Dr. Abramson enthusiastically set about selecting contributors but suddenly died in October, 1974. The selection was continued by Dr. Bauer.
The first article in this issue of Pediatric Annals is a historical review by Dr. Abramson of the work and attainments of the Special Committee throughout the years. It portrays the numerous efforts of this group aimed at reducing if not eliminating many of the hazards of the neonatal period. A simple reading of the subjects presented to physicians in lectures, symposiums, movies, and publications gives us some idea not only of the energy and vigor of this committee in the past 37 years but also of the accomplishments of medical science in the field of neonatology during that period.
This article is followed by an important contribution on "Infant Transport Services," by Drs. Angelo Ferrara and Lucille Perrotta. It has, for the past two decades, been realized that one of the most significant means of reducing newborn mortality is by having the highrisk infant cared for in a unit equipped for that specific purpose (more recently defined as the "newborn intensive-care unit").

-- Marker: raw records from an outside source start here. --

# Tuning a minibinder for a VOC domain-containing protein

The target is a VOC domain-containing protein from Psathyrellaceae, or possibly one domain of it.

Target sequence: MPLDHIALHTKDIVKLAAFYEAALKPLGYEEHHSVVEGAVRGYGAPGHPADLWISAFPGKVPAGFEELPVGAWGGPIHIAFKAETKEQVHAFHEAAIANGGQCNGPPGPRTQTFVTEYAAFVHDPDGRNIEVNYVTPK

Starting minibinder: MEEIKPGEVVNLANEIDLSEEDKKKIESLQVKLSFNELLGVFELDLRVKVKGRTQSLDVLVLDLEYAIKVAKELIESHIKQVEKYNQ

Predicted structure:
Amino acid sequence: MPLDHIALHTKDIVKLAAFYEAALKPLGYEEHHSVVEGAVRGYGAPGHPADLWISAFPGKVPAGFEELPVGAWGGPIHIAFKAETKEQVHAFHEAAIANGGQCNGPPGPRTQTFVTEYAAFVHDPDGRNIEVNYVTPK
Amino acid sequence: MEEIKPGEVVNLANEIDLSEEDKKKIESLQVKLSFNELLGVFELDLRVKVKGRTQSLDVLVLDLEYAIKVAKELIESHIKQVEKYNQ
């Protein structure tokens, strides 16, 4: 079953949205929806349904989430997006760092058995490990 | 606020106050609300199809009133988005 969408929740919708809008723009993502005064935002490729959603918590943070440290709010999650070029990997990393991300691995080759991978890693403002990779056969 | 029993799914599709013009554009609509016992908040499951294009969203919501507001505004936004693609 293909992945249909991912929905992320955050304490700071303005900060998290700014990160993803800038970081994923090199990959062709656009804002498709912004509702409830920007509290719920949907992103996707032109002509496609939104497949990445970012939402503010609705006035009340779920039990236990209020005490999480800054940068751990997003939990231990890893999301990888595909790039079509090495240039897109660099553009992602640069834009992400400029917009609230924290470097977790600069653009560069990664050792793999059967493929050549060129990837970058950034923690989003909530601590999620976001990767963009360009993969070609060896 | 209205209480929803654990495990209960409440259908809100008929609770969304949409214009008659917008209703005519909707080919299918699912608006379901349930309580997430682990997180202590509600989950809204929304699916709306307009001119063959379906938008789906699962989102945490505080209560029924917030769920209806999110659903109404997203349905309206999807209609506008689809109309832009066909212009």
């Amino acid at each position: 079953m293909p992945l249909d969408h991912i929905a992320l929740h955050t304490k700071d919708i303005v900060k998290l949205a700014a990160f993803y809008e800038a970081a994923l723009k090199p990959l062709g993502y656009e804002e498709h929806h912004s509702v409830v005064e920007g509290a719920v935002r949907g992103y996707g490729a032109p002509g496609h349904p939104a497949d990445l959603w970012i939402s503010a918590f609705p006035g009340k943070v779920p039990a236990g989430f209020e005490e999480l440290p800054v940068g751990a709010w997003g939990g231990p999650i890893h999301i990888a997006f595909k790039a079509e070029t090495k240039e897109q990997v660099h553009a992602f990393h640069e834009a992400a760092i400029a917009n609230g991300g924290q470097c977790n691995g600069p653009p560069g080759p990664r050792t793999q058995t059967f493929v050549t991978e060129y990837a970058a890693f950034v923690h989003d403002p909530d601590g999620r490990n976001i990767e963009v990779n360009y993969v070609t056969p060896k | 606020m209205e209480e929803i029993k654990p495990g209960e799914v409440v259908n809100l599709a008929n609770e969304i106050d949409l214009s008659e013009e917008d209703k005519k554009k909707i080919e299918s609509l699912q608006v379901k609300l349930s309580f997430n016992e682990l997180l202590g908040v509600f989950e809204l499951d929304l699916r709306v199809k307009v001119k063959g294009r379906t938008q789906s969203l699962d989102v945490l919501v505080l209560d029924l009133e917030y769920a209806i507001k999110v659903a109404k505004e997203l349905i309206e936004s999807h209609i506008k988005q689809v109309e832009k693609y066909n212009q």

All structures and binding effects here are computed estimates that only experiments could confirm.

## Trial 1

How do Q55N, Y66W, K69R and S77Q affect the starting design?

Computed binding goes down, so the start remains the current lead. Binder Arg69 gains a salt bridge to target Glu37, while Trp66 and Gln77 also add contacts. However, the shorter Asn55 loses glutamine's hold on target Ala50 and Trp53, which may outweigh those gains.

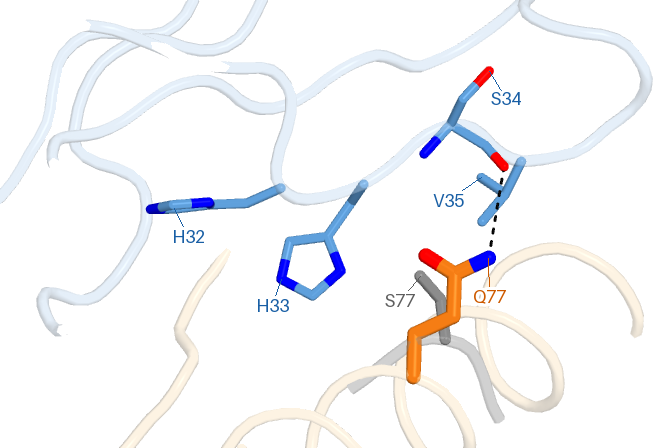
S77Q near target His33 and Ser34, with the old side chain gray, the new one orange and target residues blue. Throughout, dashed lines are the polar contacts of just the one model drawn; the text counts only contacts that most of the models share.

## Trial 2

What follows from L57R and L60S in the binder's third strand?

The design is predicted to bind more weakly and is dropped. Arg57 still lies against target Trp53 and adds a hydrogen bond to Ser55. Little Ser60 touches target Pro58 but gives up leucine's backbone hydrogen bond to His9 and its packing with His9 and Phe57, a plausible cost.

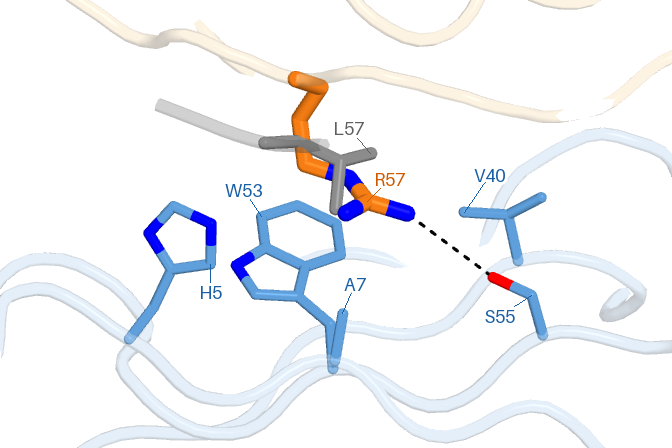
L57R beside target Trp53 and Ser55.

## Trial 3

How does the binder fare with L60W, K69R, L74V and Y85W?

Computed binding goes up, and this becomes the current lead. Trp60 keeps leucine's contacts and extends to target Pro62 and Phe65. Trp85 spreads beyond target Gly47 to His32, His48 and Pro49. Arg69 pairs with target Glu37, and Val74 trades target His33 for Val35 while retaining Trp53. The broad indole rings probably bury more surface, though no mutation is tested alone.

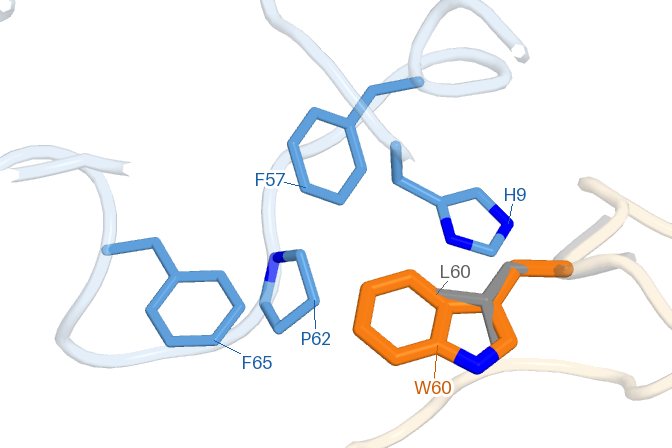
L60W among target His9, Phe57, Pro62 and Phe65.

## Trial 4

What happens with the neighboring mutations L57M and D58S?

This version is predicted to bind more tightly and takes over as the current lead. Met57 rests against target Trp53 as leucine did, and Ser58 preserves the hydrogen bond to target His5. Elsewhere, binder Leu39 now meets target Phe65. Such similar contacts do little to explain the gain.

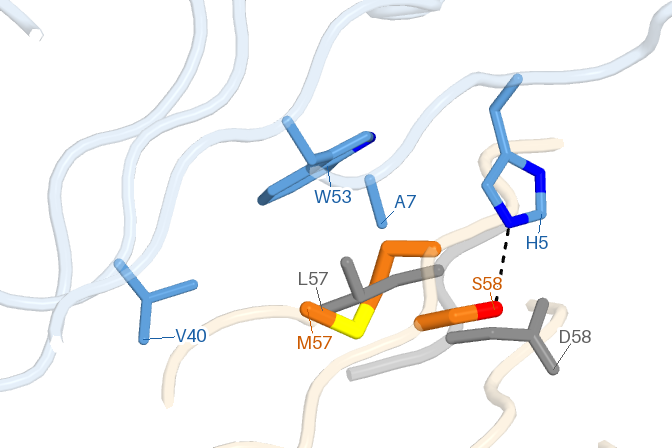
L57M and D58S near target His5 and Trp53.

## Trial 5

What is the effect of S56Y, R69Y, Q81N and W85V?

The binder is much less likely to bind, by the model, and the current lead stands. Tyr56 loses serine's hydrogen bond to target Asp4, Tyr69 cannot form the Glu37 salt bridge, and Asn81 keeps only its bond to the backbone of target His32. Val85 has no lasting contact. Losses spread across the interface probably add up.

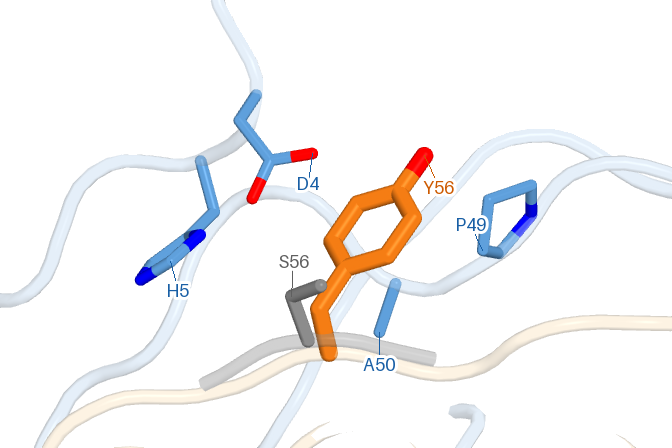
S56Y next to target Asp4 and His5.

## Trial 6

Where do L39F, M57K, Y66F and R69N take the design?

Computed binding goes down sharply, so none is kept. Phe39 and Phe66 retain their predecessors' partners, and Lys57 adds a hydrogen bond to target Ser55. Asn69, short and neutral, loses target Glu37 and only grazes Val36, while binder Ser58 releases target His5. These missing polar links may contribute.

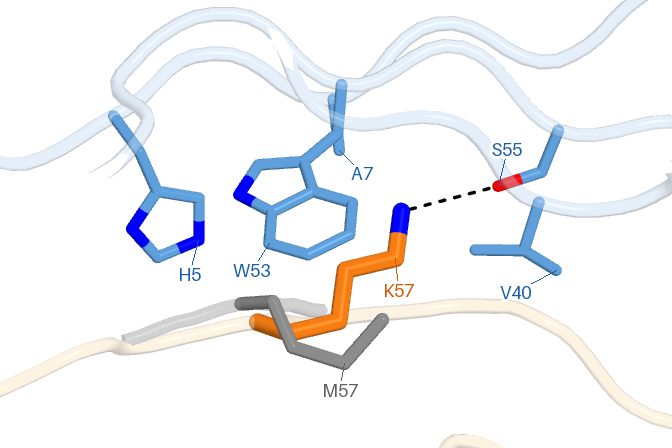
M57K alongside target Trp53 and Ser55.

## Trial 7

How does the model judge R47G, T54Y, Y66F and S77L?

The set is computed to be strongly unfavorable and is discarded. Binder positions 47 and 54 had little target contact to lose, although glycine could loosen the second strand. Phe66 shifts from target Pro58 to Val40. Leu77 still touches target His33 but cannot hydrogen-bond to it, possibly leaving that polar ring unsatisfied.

Most hospitals in the United States are not equipped with such units, and a special infant transport service must be organized and used. This article presents a superb description of the organization of such a service, including the training of personnel, the equipment needed, the type of vehicle recommended, and even the cost of operating the service.
The three subsequent articles present a symposium on infections in the neonatal period. It starts with a discussion, by Dr. Stephen R. Kandall, on the means of preventing or controlling bacterial infection in the nursery. This is an excellent coverage of one of the most difficult problems in the newborn nursery.
The next contribution - "Neonatal Sepsis," by Drs. Sophie Pierog and Sarvesh Nigam - is a complete review of the subject, covering pathogenesis, signs and symptoms, and supportive treatment.
A complete discussion of treatment is given by Dr. Anne A. Gershon in her article on "The Use of Antibiotics for Severe Neonatal Infections." This deals fully with both sepsis and meningitis and should be of great value to all pediatricians treating such cases.
Another important aspect of neonatal morbidity is covered in the article on "Nonhemolytic Hyperbilirubinemia in Full-Term Infants," by Drs. Charles H. Bauer and Terusada Horiguchi. This subject is still open to controversy, first as to what specifically is the level of hyperbilirubinemia requiring treatment and then whether treatment should be by lights or by exchange transfusions. The authors clearly discuss this controversy and present the treatment they have found most successful.
The final contribution deals with the "Torch Syndrome," named from the first letters of four infections that may affect the fetus - toxoplasmosis, rubella, cytomegalovirus, and herpes simplex.
The pathogenesis, diagnosis, prognosis, and pathologic findings are presented for each of these conditions. Although completely successful treatment has not been reported for any of these conditions, the successful treatment of an infant with cytomegalovirus infection was recently reported from the North Shore Hospital in Long Island, New York. The authors of the article on the "Torch Syndrome" are Drs. Yong Ho Shin, Leonard Glass, and Hugh E. Evans.
This issue, then, covers some of the subjects of major importance in infant morbidity. A future issue will be devoted to erythroblastosis fetalis, the respiratory distress syndrome, and the newborn intensive -care unit.